*

近代観光の幕開け・・・大阪-別府航路就航100周年と油屋熊八

kohakumaru

1960年代の黄金期に多くの新婚さんを運んだ「こはく丸」

大分県別府市が西日本有数の温泉地に成長するきっかけとなった大阪-別府間の定期航路が28日、就航100年目を迎えた。大阪市の浅野宏子・浪速区長ら市や観光団体の幹部のほか、ゆるキャラの通天閣ロボなどを乗せたフェリー「さんふらわあ」が同日朝に別府国際観光港に到着し、記念セレモニーが開かれた。(5/28付 毎日新聞西部版

今日は話題を変えて関西-別府航路にまつわる話を。

かつて、「山は富士、海は瀬戸内、湯は別府」と謡い、関西方面を中心に多くの観光客を運んだ航路が来年で100周年を迎える。
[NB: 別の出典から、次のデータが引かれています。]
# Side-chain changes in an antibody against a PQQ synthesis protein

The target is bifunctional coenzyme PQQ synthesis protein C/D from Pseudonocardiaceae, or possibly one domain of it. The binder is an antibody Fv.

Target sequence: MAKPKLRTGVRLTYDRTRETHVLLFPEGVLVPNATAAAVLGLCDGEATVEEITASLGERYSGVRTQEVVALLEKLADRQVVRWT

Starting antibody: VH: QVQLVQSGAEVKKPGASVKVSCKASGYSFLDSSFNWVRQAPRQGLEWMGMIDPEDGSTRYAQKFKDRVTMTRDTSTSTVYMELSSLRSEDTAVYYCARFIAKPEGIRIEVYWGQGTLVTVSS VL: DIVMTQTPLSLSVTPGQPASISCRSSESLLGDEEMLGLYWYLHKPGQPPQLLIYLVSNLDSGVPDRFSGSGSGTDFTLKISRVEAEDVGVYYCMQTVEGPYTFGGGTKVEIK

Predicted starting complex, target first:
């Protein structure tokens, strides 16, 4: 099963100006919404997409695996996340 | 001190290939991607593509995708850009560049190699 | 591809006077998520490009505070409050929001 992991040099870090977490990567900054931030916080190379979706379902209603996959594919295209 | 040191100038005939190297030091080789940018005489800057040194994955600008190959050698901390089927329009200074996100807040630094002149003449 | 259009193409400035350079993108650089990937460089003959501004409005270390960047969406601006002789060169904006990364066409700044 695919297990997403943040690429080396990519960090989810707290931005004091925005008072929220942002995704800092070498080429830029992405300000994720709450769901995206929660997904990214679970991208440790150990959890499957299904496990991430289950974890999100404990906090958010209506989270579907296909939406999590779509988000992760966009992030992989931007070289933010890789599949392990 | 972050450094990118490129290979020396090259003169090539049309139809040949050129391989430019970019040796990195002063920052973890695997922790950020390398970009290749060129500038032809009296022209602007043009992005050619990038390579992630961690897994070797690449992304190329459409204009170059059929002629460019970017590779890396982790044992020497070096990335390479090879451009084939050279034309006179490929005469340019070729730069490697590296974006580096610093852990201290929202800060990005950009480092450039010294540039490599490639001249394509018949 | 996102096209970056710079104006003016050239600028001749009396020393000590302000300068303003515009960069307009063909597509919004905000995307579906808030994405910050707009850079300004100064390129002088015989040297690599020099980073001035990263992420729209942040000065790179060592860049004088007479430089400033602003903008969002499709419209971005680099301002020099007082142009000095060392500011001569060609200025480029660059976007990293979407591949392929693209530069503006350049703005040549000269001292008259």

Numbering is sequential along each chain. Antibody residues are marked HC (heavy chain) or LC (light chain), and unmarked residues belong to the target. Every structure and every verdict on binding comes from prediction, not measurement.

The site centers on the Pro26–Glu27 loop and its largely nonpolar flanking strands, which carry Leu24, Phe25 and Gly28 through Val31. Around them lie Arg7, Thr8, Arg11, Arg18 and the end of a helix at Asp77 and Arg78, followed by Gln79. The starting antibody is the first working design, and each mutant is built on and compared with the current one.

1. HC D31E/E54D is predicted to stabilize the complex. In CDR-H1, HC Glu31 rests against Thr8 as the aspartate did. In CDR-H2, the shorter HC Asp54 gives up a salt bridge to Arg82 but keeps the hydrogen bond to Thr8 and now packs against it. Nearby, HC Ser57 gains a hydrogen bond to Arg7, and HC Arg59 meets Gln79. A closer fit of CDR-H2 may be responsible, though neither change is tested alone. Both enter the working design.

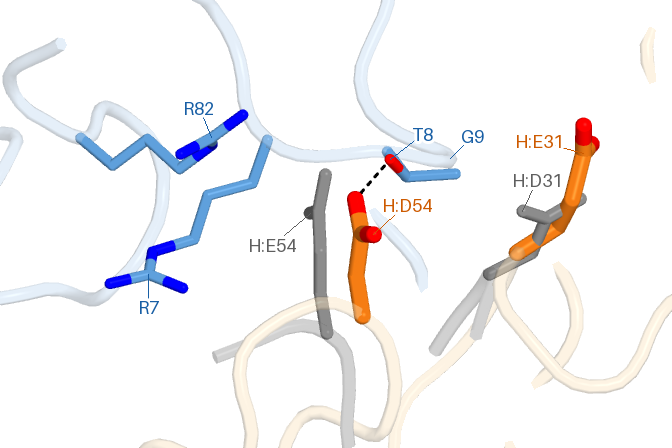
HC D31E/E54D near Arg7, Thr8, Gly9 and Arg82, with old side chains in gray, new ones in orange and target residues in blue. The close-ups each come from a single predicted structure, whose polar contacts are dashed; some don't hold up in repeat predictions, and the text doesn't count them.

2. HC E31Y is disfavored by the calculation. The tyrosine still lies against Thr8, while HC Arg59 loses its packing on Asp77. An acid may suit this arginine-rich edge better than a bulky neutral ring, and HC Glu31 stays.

名門・関西汽船は今は長距離フェリーの「フェリーさんふらわあ」として運航しているが、来年5月の100周年に向け、船旅の魅力をあらためてアピールして、次の100年につなげる考えだ。

別府航路は、大阪商船(現商船三井)が1912年5月に開設。23年からは毎日運航となった。瀬戸内観光や別府温泉の人気が広まり、別府では地獄巡りバスが誕生、ふ頭の整備や観光施設の建設が進んだ。70年のピーク時には232万人の利用があったが、新幹線や飛行機との競争で現在は40万人(2010年度)まで減っている。

同航路は国内の近代観光発展に大きく寄与している。それまで、国内の長距離旅行と云えば、お伊勢参りや出雲大社参拝など神社仏閣系詣でが中心であった。温泉といえば、近場で過ごすものが相場であった時代、わざわざ船に泊まって別府まで行くという新しい旅行形態をつくった。別府はそれまでの湯治場のイメージに、レジャーランドの要素を加味した当時として画期的な観光地を作り上げた。
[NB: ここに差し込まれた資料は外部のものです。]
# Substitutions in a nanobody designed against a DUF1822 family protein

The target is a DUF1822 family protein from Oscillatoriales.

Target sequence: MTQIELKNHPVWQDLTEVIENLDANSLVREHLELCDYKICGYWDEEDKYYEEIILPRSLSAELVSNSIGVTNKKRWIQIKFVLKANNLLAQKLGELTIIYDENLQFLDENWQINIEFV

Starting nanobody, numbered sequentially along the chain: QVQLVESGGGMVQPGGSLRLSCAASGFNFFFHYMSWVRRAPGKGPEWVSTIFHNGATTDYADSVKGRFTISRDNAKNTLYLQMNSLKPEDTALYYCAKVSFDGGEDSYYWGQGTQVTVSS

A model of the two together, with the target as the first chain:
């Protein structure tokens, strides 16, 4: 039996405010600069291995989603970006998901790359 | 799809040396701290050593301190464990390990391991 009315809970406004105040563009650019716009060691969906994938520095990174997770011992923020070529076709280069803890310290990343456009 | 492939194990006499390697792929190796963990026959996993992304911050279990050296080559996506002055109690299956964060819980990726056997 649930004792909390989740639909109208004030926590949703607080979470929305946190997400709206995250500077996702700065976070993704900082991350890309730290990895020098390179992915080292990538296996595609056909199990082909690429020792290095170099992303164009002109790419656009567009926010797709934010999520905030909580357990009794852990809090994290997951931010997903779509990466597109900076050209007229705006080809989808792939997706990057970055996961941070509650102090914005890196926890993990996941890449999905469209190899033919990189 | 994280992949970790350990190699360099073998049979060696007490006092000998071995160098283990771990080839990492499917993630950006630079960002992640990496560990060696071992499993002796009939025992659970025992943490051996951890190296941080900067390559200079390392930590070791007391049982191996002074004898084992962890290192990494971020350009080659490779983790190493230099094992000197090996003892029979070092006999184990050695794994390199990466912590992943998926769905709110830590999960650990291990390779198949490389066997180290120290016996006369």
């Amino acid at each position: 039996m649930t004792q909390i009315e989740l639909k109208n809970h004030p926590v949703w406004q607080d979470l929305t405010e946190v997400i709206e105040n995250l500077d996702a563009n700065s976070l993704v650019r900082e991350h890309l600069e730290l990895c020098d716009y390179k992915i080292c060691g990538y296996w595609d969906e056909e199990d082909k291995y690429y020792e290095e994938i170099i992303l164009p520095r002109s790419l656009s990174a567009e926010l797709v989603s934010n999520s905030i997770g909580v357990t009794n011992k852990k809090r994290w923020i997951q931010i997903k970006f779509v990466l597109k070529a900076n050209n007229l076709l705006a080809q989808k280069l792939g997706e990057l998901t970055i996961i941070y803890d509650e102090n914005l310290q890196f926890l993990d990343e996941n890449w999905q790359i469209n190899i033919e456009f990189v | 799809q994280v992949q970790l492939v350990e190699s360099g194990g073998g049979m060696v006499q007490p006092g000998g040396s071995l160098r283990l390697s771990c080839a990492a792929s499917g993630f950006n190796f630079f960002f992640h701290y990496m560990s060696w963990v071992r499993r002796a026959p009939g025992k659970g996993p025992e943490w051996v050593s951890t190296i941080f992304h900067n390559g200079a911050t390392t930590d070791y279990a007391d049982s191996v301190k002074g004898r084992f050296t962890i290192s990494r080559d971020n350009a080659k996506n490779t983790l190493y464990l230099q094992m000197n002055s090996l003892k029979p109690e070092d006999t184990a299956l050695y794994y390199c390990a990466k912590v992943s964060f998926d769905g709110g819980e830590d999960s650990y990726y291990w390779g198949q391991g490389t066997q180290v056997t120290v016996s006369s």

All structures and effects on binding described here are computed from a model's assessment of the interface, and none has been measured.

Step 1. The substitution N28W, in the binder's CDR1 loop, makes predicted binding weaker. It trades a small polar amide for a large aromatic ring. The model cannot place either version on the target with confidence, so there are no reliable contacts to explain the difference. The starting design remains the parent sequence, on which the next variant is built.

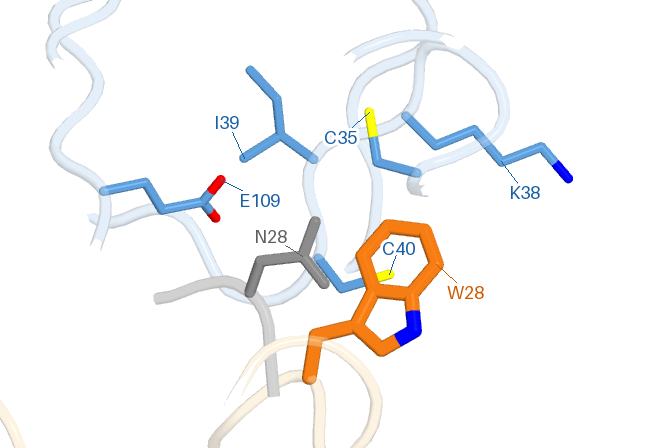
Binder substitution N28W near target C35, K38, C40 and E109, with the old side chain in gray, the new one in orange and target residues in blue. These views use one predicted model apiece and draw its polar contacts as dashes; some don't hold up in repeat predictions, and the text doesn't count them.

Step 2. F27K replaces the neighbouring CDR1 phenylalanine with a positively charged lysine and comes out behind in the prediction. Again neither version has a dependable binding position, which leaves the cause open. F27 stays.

前述した、「山は富士、海は瀬戸内、湯は別府」とは、別府観光の祖と言われる油屋熊八翁ら別府の旅館業者がPRのために富士山の山頂に掲げた宣伝柱である。この宣伝看板は全国各地に設置され、初めて観光にプロモーションの手法を取り入れた。

油屋熊八はこの他、日本で最初のバスガイドを自ら経営する亀の井バスに乗車させた。昭和3年のことであるが、「少女車掌」と呼ばれ、地獄巡りを七五調で案内をした。この伝統は今でも受け継がれ、同社の「地獄巡りコース」は七五調で案内されている。
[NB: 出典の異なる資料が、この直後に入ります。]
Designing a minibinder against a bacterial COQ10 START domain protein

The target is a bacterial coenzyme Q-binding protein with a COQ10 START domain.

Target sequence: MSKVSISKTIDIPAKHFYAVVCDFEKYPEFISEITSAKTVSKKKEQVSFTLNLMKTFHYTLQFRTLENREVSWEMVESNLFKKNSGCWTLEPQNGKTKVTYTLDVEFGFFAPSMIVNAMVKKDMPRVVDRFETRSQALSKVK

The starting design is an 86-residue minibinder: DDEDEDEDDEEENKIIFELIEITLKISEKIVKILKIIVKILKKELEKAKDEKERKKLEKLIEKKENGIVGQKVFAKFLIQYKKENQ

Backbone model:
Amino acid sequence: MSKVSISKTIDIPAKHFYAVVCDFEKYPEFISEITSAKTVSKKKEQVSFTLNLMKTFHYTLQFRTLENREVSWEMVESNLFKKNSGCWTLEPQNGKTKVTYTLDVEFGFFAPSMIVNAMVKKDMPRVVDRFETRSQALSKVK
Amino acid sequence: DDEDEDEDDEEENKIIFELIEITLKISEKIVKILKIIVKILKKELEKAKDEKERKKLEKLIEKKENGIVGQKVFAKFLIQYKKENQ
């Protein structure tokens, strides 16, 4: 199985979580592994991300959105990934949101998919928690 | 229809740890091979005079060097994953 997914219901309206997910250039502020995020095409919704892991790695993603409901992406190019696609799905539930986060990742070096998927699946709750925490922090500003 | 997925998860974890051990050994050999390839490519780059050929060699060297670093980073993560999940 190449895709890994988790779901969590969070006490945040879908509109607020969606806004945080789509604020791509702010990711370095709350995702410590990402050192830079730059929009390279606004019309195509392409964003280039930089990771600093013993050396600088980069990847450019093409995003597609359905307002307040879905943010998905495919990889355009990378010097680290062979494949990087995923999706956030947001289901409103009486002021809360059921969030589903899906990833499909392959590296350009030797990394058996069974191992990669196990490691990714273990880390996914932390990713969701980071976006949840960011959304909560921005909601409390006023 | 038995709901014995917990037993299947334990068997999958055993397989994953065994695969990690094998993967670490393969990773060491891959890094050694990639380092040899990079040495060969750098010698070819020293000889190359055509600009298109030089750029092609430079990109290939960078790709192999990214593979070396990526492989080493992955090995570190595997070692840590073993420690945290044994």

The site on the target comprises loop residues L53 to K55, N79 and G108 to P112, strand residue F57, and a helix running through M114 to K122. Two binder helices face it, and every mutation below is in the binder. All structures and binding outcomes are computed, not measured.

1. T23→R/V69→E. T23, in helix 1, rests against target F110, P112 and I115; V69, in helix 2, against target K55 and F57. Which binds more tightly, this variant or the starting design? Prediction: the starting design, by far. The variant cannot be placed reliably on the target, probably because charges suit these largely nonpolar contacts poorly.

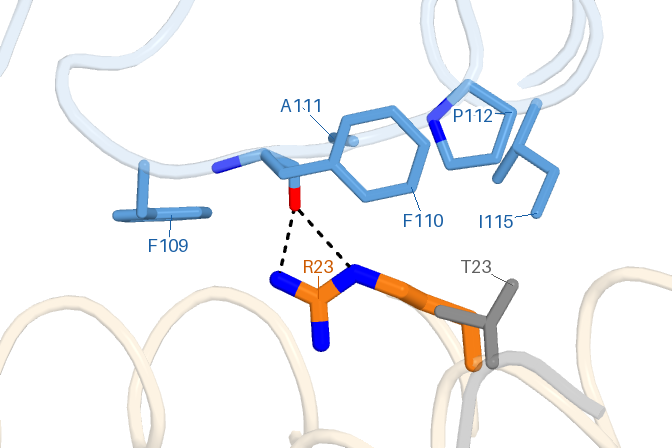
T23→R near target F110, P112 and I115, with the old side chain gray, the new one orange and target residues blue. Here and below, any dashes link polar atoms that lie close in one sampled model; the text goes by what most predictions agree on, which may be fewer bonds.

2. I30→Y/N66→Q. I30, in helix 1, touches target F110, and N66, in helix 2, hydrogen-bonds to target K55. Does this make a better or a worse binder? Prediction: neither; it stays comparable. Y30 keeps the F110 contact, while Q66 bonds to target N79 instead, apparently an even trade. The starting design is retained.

熊八が活躍をした大正~昭和初期は、日本に観光産業が芽吹いた時期である。当時は行政が観光産業をバックアップする時代ではなく(観光課など存在しない)、すべて民間ベースで行われていた。熊八は私財を投じて、別府観光の開発に寄与したが、現実には桁違いの借金を抱え込んでしまっていた。

熊八の生涯は小説や舞台化もされており、『喜劇 地獄めぐり ~生きてるだけで丸もうけ』では中村勘三郎が演じており、管理人は興味があったので鑑賞させていただいた。

熊八は「観光王」といってもよいであろう。富士山頂にまで、広告塔を出すバイタリティとアイデアはすごい。たとえば、自分の経営するホテルの看板を公害のように設置する経営者はいるが、別府という土地を私財を投じてPRする懐の深さには感激する。地域への貢献がやがて、自らに戻ってくる。忘れてはならない図式だ。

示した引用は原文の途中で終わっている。